As for survivorship for cancer patients in the private sector, their health insurance usually runs out during maintenance treatment, especially those taking innovative drugs.

“People drop out from surveillance because they think they’re so much better. If insurance runs out, they won’t see their oncologist so often,” Dr Murallitharan said.

Although psychologists and therapists are available in private facilities, cancer patients usually have to pay out-of-pocket for psychological treatment because health insurance typically only covers hospitalisation.

“If you have to pick and choose between seeing your oncologist and psychologist, I have no answer.”
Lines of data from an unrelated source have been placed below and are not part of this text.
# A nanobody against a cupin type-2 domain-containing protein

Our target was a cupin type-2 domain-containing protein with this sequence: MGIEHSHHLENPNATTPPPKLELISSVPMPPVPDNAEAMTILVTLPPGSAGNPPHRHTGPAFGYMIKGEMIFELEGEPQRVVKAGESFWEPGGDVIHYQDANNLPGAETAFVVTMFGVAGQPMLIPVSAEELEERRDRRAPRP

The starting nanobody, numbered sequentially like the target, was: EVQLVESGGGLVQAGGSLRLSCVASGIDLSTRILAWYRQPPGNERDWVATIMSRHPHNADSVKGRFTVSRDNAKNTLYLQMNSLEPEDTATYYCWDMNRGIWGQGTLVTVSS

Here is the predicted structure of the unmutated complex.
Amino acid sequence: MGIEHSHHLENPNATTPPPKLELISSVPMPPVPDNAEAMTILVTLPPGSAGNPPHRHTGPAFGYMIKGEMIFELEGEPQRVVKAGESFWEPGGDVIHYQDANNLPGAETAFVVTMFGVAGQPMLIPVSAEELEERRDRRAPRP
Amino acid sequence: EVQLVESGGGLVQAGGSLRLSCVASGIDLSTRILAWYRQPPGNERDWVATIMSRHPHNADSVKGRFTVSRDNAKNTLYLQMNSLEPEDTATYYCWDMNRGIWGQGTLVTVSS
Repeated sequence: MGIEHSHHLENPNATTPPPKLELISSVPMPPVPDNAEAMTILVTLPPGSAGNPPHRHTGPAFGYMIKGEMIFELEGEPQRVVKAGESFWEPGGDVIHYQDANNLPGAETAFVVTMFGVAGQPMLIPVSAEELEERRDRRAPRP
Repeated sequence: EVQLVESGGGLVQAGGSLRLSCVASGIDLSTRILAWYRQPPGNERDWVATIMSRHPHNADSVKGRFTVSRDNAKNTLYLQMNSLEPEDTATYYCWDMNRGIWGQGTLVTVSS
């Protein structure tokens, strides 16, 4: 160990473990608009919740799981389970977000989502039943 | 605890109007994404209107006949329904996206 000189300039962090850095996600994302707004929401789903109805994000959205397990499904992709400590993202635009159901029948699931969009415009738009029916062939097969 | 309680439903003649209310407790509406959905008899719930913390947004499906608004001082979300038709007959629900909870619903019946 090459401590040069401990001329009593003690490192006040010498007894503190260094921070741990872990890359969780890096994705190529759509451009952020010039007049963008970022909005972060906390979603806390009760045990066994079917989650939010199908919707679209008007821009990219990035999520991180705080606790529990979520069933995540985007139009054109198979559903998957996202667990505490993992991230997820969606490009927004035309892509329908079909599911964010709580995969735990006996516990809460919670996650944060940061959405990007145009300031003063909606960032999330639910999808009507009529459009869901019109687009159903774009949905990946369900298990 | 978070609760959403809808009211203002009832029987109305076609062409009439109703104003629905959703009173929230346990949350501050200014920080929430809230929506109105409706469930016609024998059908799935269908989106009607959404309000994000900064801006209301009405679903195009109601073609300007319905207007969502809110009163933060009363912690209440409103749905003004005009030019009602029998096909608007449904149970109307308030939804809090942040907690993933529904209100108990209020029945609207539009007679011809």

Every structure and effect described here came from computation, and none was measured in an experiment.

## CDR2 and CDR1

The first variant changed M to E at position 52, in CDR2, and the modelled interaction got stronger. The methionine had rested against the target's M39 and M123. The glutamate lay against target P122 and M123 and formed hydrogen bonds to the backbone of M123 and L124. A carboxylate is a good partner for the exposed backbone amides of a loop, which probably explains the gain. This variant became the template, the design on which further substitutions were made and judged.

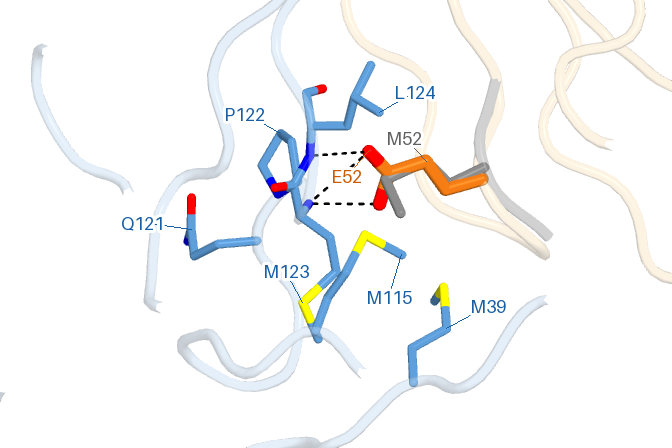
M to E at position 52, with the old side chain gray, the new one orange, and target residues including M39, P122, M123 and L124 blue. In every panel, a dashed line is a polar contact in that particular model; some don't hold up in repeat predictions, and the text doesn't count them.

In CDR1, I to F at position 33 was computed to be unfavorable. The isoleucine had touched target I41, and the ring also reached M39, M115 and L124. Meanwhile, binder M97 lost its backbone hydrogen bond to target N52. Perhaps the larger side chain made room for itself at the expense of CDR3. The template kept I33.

Non-government organisations (NGOs), on the other hand, dislike working in private hospitals because of the perception of “rich” patients, according to Dr Murallitharan.

Problems With End-Of-Life Care In Public And Private Sectors

Palliative care is available in few government hospitals, but beds are highly limited due to the long-term nature of care for patients on the death bed.

Hospice organisations, on the other hand, don’t get public funding, said Dr Murallitharan.

Sustainable palliative care is difficult to run in the private sector because it’s not covered by insurance, according to the cancer advocate.

“You start off in Ferrari level hospice, then downgrade, downgrade, downgrade,” said Dr Murallitharan. “Patients no longer receive palliative care they deserve, they just receive very basic care.”

He stressed that cancer patients cannot keep relying on the government for funding, noting that private hospitals are increasingly running corporate social responsibility (CSR) programmes, while Cancer Research Malaysia has done a patient navigation programme in Hospital Tengku Ampuan Rahimah Klang to prevent patients from getting lost in the system.

“The idea is not to let these pilot projects lie in isolation, but to scale them up,” said Dr Murallitharan.

“There’s money for health care as well, but it has to be shared across different sectors of health care. Cannot keep relying on the government to throw money at cancer.”